With new coworkers who are not demoralized by the impending layoff


It's like with a sinking ship.

In Titanic the folks that got on lifeboats early survived, the ones that didn't got caught up in whatever traps as the rest of the ship goes down. If the ship is going down, its good to not ride it to the depths.

If it's not going down, then maybe it's not worth jumping. That's thr skill in it I guess, knowing which is which.


Things change with layoffs - whatever they liked about company before is not there anymore. The relationships get worst, there is a lot more political infighting due to unclear competencies and changes.

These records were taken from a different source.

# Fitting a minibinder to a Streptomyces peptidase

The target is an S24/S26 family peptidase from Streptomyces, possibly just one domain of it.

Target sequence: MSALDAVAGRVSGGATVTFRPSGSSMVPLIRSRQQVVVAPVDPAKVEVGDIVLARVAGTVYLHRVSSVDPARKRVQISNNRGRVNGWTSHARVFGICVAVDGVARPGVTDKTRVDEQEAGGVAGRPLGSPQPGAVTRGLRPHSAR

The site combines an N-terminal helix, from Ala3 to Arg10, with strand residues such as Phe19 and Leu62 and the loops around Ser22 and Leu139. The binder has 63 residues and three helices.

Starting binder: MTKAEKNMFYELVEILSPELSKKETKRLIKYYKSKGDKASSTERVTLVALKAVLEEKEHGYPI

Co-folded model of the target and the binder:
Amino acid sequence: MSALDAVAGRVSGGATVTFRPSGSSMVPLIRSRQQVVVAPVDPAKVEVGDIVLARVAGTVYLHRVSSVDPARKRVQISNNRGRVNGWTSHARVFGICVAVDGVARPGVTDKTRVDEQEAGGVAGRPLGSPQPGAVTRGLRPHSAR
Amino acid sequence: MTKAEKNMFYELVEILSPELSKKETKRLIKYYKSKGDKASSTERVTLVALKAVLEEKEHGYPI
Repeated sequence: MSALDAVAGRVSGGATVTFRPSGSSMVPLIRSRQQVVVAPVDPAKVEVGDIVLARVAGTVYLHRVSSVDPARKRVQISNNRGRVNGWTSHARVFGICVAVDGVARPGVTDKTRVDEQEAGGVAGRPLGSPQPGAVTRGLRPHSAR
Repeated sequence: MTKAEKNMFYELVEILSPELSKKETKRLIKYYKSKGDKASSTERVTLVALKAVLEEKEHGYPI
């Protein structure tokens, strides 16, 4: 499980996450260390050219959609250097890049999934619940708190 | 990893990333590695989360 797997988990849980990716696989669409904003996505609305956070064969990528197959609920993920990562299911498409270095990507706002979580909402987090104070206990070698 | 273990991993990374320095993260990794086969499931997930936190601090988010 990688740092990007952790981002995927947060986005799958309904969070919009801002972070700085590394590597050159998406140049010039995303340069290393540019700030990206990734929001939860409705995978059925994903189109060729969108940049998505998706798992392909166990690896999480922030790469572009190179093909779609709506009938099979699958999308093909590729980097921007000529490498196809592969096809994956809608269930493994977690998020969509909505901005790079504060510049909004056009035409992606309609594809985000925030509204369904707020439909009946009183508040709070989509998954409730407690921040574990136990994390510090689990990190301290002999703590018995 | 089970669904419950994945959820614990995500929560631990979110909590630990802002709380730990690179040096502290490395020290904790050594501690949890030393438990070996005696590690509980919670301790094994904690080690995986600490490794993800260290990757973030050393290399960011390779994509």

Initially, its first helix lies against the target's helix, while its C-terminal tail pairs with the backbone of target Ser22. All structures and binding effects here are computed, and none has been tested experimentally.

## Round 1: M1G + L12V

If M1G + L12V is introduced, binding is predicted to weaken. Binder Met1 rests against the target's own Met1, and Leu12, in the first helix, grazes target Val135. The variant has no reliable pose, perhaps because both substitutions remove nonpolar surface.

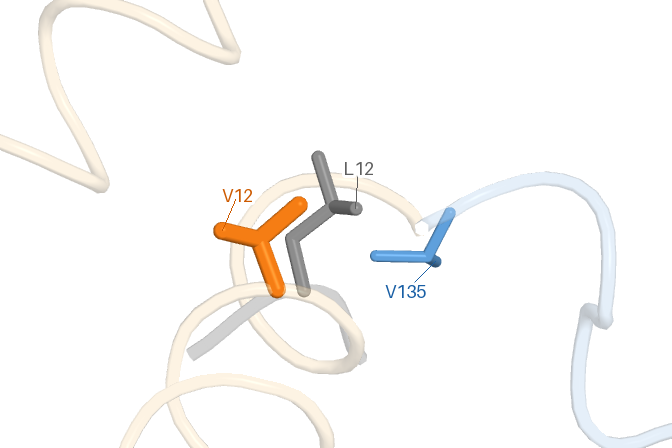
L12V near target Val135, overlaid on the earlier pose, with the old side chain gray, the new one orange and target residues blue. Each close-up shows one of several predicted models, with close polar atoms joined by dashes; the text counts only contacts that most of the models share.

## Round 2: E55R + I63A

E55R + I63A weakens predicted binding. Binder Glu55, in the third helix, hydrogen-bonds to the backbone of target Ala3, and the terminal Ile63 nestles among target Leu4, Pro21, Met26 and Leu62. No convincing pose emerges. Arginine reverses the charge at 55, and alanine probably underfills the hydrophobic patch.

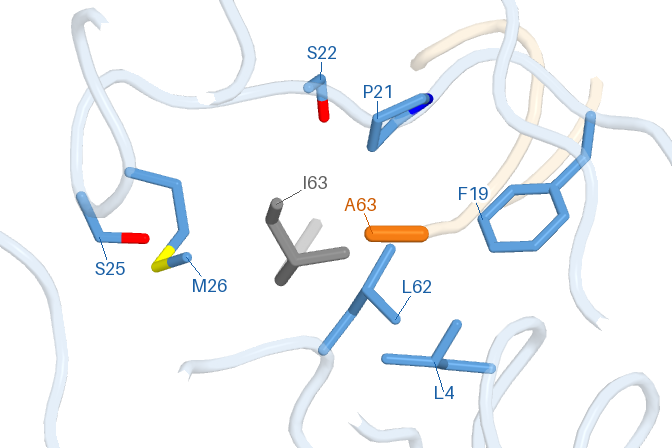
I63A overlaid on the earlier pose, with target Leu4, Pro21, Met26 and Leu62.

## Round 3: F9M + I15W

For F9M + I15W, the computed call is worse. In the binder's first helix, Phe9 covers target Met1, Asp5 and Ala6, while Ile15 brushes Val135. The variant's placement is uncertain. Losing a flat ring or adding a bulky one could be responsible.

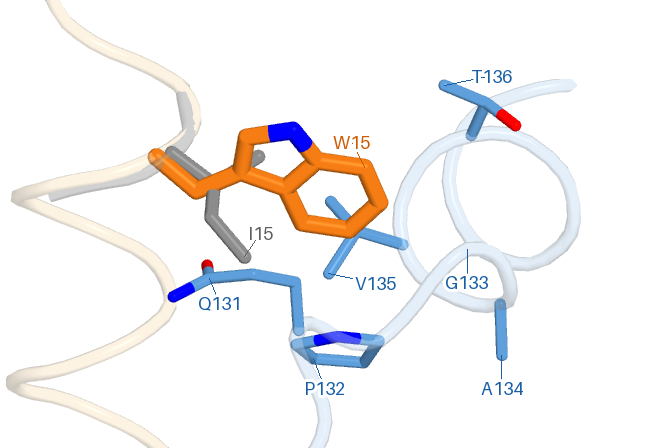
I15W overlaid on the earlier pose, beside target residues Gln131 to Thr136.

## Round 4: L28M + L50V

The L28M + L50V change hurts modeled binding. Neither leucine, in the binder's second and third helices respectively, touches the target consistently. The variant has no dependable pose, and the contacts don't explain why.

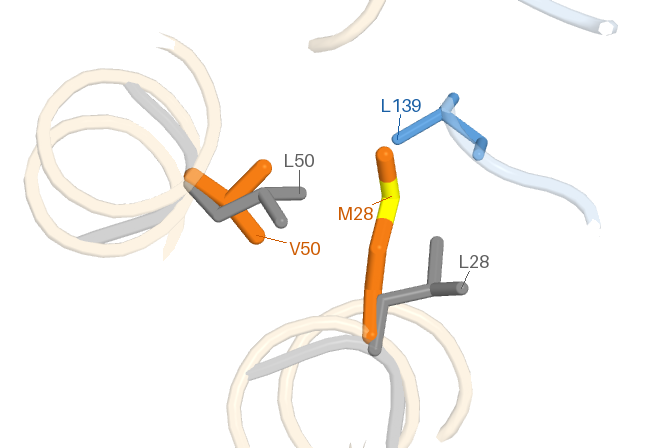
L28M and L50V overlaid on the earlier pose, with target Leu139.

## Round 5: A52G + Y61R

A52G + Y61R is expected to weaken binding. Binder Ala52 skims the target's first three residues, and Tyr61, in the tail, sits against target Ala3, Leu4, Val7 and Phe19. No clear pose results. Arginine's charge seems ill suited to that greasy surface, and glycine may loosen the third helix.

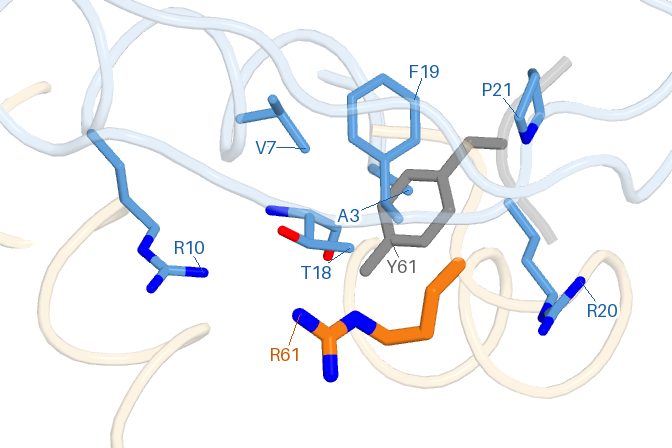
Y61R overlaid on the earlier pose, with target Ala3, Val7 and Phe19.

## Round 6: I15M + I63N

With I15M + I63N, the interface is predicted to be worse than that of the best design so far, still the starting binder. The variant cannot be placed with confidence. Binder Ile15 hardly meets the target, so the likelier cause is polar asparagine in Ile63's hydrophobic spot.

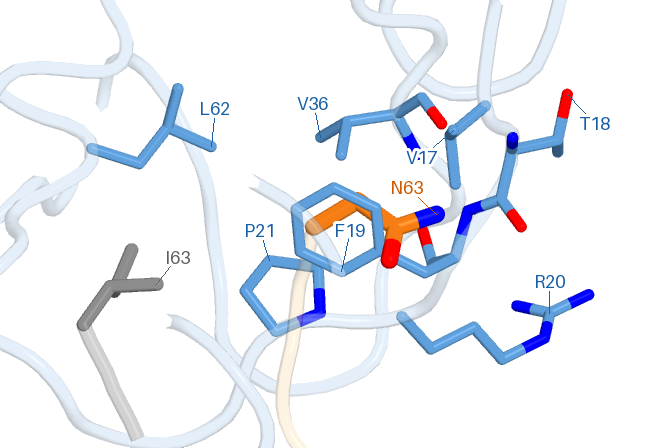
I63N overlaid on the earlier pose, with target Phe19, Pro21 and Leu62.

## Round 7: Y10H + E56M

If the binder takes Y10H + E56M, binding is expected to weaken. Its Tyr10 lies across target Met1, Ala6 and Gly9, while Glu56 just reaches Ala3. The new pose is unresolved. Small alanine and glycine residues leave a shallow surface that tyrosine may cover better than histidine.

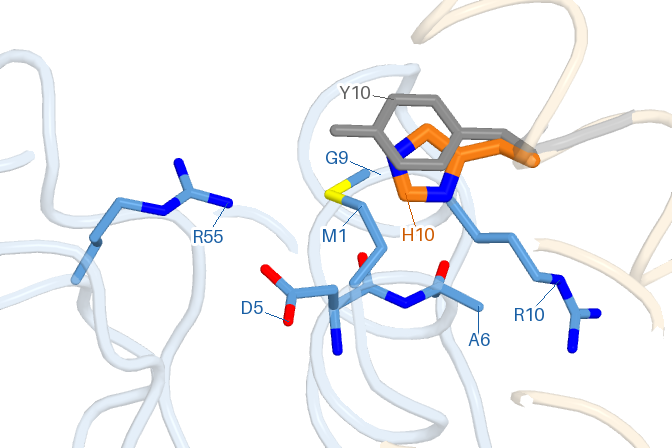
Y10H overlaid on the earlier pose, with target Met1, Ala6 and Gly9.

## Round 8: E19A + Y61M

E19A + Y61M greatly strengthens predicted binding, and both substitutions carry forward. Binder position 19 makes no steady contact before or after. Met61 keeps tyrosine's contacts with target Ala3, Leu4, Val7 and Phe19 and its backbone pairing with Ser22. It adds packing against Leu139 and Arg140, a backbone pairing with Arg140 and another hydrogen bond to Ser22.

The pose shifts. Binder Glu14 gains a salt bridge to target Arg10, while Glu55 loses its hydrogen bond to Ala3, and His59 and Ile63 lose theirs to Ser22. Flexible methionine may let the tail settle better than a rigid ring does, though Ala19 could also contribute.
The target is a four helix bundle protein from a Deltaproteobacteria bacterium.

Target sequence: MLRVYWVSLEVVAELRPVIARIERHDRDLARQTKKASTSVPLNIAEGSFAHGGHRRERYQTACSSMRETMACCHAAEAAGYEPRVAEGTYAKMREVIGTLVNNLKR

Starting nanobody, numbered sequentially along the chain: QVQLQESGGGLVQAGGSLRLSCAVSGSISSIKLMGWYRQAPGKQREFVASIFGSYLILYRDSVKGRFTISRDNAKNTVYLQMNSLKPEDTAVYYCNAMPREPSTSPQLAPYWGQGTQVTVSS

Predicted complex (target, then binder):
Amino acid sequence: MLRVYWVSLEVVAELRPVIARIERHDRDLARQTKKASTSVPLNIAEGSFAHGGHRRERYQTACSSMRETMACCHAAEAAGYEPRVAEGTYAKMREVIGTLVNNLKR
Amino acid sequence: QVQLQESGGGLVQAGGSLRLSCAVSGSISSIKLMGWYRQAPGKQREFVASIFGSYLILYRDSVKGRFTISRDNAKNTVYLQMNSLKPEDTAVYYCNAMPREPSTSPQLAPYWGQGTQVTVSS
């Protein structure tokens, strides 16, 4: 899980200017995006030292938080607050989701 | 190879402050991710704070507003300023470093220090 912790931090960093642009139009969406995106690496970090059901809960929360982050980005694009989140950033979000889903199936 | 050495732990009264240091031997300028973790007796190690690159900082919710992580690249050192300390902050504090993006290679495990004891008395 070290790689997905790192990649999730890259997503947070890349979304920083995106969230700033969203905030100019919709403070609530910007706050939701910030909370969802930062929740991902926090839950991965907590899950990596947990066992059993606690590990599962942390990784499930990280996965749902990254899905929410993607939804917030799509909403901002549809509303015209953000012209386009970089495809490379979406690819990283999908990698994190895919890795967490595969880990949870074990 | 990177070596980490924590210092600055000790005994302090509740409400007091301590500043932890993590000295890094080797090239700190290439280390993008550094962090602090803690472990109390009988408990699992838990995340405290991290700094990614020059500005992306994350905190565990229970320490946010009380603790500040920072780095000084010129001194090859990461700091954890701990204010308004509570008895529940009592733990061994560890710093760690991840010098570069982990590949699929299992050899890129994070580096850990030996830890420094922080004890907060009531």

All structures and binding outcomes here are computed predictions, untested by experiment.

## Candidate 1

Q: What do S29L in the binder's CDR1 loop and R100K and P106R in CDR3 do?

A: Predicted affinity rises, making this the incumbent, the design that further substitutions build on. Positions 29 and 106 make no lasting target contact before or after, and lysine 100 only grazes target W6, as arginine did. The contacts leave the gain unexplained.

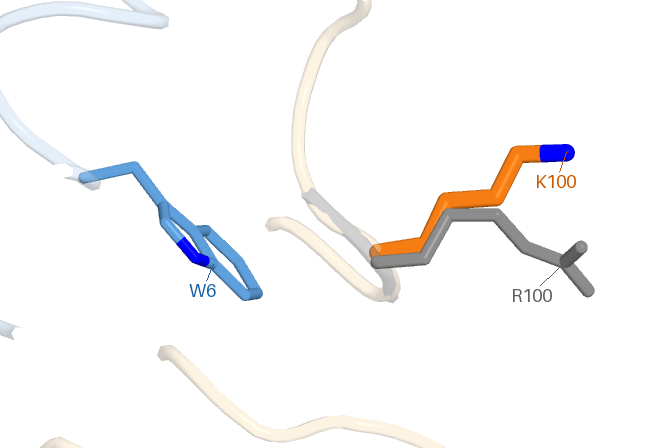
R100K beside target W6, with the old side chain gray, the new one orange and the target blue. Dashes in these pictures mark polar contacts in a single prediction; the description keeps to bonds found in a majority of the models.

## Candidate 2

The people who stay after layoff tend to be demotivated in general too.


Layoffs usually occur within the wider context of a more cost constrained/austere environment.

Essentially the high performers understand that they'll be expected to do more with less (people, resources, benefits, ...).

Likely the layoffs won't affect the layers of grifters above them, so it becomes a question of whether they really want to work harder for little or no personal gain, just to support the layers above them who are making and being rewarded for the bad decisions, or whether the high performers should look elsewhere for something more aligned with their personal happiness.


often the decisions for the cuts are not made at the manager level, the people who know who the best performers are. The C Suite just says we are cutting these departments often including the managers. Its not done with a scalpel but with an axe and only the very best, known to the c-suite get a stay of execution.

The best talent is often unknown to the csuite.